Once you've installed IFTTT and made an account, create a new applet. The "If" part should be either from Google Assistant or Amazon Alexa depending on what smart device you have, so search it in the toolbar and connect the service. You can choose to have whatever voice command trigger the service, it's up to you! Make sure you use a "$" if you want to arguments in your command like "Wake me up at $" to wake you up at whatever time "$" becomes.

Then the "then that" part should be a webhooks service. The URL should be your public ip with port formatted like "http://URL:PORT" with one of "/alarm" "/strobe" "/end_strobe" or a custom endpoint you put in server.py.

"/alarm" uses POST requests, so set the request type to "POST" and body to "alarm=[TextField]&key=[Whatever your server key was]". The textfield ingredient can be added by clicking the "Add Ingredient" button at the top-left of the keyboard.

"/strobe" and "/end_strobe" use GET requests, so set the request type to that. Instead of placing the key in the body, place it in the URL after the endpoint like so "http://URL:PORT/endpoint?key=[Whatever your server key was.]"

If you add other endpoints to server.py, add them to IFTTT and you'll be all good!

Then, to start up the server, just run nohup python3 server.py > server_log 2>&1 & to start up the webserver in the background, and enjoy the control you now posses over your Govee devices!

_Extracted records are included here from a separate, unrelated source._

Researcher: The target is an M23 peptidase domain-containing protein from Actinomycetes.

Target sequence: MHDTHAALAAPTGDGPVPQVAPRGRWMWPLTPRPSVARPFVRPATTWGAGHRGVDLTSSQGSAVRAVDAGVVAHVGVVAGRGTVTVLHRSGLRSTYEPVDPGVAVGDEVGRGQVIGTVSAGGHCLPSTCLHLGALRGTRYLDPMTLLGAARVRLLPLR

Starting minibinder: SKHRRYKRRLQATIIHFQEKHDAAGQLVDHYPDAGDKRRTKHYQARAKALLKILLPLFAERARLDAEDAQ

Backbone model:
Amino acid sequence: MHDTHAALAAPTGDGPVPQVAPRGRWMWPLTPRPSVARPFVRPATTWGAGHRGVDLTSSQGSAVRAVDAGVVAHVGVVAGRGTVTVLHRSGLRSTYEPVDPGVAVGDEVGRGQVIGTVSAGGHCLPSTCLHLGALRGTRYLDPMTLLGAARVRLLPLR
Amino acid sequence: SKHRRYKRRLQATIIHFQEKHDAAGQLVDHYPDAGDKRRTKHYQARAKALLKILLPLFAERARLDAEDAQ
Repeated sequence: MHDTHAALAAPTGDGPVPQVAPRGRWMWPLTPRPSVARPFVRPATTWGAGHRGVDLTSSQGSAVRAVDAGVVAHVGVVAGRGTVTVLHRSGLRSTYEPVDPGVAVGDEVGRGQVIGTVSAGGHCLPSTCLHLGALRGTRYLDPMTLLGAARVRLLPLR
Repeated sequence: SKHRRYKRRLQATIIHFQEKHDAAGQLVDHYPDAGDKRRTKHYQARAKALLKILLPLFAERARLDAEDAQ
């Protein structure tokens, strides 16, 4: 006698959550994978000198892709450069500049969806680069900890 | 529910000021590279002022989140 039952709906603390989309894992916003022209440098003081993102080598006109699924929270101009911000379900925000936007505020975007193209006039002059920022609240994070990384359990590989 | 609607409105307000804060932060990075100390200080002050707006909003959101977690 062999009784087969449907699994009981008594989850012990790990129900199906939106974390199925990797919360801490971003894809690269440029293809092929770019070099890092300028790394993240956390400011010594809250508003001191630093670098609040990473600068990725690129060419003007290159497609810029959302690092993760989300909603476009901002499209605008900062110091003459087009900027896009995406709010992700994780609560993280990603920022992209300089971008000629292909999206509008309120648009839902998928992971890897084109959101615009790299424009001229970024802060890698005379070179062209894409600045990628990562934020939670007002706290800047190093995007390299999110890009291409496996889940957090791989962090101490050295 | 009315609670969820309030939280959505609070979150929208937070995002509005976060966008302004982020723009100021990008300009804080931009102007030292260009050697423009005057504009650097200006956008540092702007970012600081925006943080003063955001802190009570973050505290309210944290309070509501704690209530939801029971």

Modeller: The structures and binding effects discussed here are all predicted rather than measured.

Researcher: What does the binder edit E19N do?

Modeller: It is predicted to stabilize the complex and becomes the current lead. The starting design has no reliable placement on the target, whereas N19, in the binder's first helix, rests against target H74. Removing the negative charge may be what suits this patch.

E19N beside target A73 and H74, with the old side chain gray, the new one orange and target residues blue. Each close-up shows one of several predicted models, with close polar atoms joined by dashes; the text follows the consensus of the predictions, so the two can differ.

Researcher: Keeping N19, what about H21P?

Random advice, from my experiences

I've been using this basically every day to help me wakeup using the wakeup feature. I've found that sometimes the bluetooth controller just stops connecting after a couple of days of uptime. To combat this, I basically just setup a cronjob to restart my pi at 1AM every day, as well as on every reboot starting up the webserver. Since doing thos, I haven't experienced any connection failures. If they do continue, however, I'll try and examine more about why it's happening and commit a fix for it.